一年前的一天,简梅林不小心摔了一跤,导致每日起居都得拄拐。行动不便的他,于是住进了村里开办的“党建+颐养之家”。在村里,符合条件的老人只需每月自缴200元,就能住进“党建+颐养之家”,俗称“入家”。
“腿脚不利索,没法上街买菜,一个人也不愿做饭,吃饭有一顿没一顿的。”简梅林告诉澎湃新闻(www.thepaper.cn)记者,自从住进了村里开办的养老机构后,一日三餐吃的都是热气腾腾的饭菜,还能和住在一起的老人们聊聊天、看电视,日子比以前充实多了。
“现在农村留守老人缺的不是物质上的东西,更多的是精神层面的陪伴和悉心照顾,尽管他们都有儿有女,但儿女们都常年在外务工,平时跟他们的交流沟通也不多。”桐村村党支部书记简桥古说,如果没有同龄老人聊天,他们内心会更加孤独寂寞。
新余全市像简梅林一样办理了“入家”的老人有7500余人。自2016年12月全面推行“党建+颐养之家”工作以来,历经近半年时间,新余实现了全市411个行政村“颐养之家”的全覆盖。
“截至目前,全市共建成颐养之家603个,7597名老人在颐养之家享受到了养老服务,这是一项‘老人开心、子女安心、组织放心’的‘三心’幸福工程,有效解决了农村留守、独居及困难老人的养老难题。”近日,新余市委组织部副部长简桂生在接受澎湃新闻记者采访时表示,2018年6月的“颐养之家”布点的目标是实现符合条件有需求的农村老人基本覆盖。
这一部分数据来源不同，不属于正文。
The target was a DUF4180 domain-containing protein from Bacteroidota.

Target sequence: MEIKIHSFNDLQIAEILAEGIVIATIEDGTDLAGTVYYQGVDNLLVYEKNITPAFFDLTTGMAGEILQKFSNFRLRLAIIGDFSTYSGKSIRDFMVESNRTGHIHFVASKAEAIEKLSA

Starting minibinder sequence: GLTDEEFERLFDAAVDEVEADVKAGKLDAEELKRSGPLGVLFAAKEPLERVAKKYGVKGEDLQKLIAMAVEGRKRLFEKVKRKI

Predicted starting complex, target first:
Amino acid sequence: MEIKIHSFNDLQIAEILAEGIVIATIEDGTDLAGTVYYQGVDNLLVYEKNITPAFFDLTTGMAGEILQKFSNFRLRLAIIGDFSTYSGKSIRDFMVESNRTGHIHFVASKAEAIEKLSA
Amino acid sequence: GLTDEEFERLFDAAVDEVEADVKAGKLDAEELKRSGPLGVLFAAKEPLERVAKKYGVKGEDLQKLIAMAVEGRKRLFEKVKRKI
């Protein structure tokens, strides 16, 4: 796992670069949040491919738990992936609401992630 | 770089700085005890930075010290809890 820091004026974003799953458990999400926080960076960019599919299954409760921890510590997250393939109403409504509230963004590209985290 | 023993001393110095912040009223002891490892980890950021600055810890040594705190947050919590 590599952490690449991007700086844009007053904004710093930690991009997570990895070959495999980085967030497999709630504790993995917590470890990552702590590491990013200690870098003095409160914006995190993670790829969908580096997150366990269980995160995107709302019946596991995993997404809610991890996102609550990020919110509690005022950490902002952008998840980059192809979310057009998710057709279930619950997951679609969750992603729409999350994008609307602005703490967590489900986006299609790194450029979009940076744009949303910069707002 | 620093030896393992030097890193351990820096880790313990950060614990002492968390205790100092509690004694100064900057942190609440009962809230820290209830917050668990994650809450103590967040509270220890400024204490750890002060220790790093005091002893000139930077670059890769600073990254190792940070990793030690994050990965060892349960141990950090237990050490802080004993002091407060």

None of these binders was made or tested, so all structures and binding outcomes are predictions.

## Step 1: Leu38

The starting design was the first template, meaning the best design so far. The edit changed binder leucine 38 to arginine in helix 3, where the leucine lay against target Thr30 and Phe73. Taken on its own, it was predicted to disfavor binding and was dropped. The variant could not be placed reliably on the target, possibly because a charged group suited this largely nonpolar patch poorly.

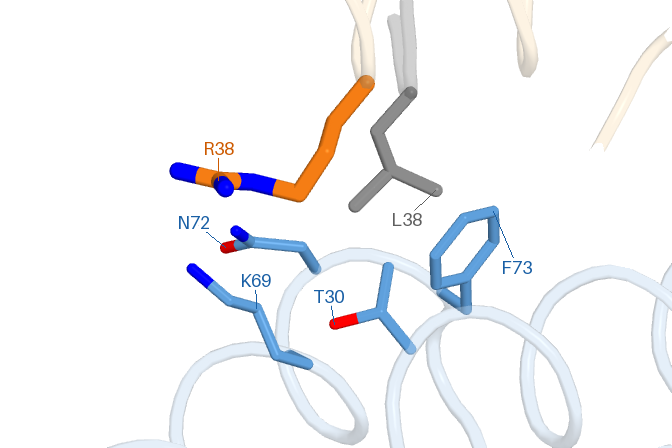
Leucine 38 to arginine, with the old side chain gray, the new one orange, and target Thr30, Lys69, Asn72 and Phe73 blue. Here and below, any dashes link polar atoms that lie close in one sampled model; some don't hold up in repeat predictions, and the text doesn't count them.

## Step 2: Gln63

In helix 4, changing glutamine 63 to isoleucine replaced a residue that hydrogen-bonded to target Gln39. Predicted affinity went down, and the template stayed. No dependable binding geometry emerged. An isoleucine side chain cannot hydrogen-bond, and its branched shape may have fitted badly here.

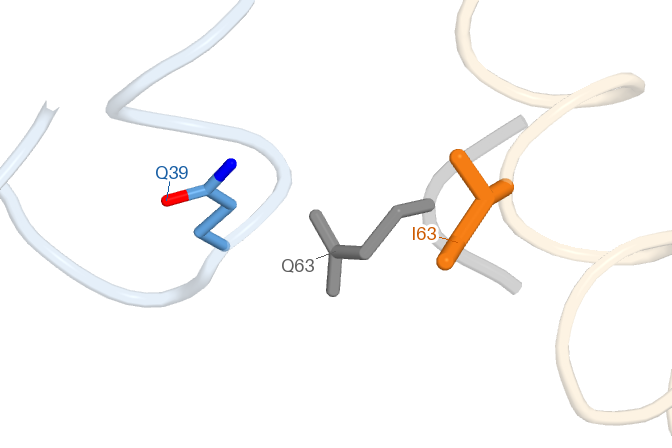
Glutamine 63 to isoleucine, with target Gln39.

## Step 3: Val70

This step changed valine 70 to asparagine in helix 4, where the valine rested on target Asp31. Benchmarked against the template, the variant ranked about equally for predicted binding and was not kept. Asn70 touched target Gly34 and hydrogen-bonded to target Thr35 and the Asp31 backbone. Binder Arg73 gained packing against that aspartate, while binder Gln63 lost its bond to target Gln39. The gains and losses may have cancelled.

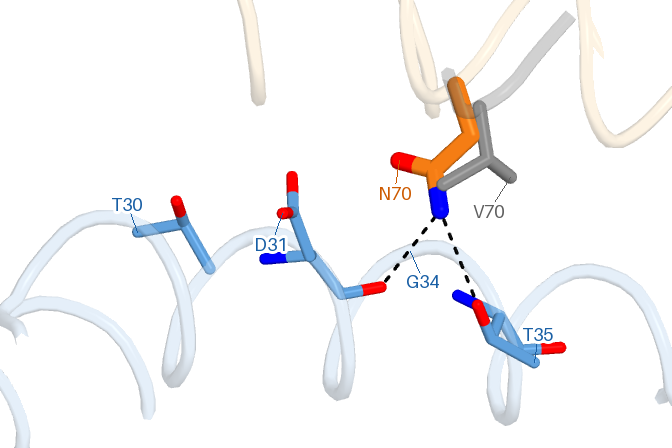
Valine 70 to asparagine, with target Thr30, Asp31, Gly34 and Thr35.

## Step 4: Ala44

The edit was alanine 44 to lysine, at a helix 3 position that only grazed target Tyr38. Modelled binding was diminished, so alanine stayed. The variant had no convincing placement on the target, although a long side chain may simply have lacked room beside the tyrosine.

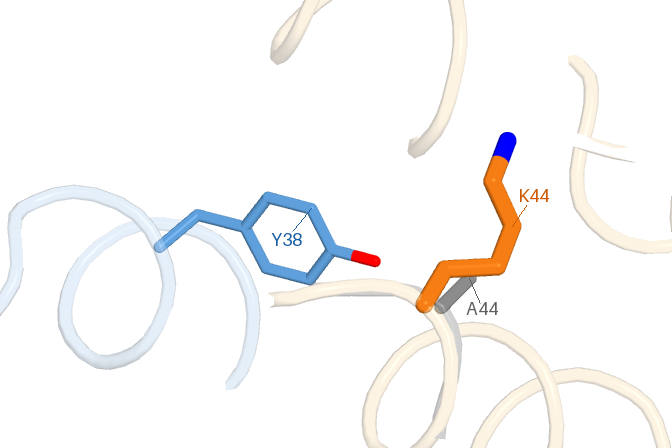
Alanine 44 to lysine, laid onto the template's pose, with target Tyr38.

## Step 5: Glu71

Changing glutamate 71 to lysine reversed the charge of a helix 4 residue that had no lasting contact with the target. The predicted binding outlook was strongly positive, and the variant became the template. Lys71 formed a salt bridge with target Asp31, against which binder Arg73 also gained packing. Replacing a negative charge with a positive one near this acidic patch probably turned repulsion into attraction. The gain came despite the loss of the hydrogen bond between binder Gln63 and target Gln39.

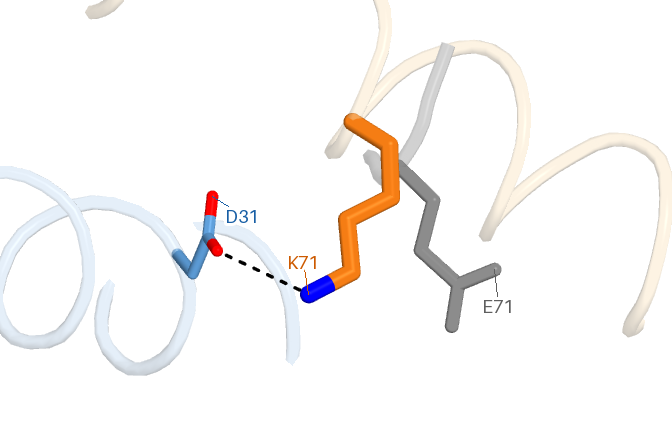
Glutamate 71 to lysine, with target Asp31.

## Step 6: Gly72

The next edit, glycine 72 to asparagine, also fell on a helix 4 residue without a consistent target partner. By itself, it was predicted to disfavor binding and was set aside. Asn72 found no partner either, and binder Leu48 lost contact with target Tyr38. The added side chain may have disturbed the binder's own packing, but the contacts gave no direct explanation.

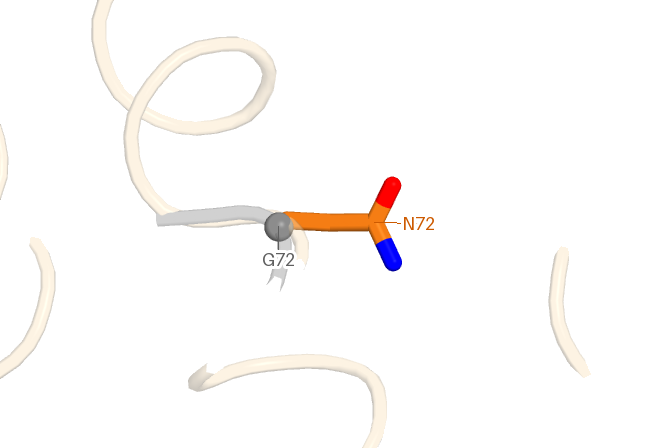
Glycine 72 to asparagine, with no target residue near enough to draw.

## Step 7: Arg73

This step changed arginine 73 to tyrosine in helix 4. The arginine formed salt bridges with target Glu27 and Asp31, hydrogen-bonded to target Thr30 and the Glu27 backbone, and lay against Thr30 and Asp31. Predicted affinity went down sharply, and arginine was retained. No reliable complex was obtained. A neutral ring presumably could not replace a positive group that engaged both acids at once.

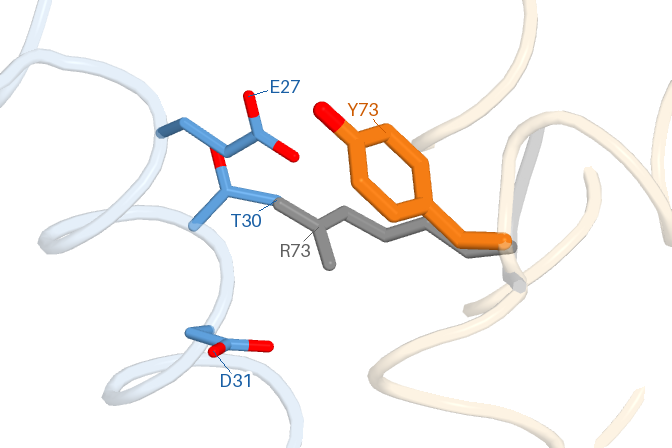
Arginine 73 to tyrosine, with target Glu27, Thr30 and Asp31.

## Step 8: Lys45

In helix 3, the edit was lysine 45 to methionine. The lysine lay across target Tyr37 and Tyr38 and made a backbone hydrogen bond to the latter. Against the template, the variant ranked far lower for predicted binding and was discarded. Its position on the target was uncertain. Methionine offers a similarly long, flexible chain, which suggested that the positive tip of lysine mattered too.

“新余市构建的特色农村养老新模式也是在不断总结经验的基础上形成的,是对党的十九大报告关于农村养老精神的具体贯彻落实。”简桂生进一步说到,从最初的商会自办,到民政部门和商会共办,最后形成了“党建+颐养之家”的农村居家养老模式,“目前的模式,对于劳务输出大省的中西部地区解决农村留守、独居及困难老人的养老问题,具有较强的推广和借鉴意义,做法复制性也较强。”
渝水区水北镇金星村颐养之家,“入家”老人们在听戏。 本文图片均来自澎湃新闻记者 宋江云
实践中摸索出来的模式
江西省是劳动力输出大省,每年春节一过,农村青壮劳动力就“孔雀东南飞”到东部沿海发达地区务工,农村留守、独居的老人日益增多。尽管新余市是江西省最年轻的地级市,但留守老人养老的社会问题亦不容忽视。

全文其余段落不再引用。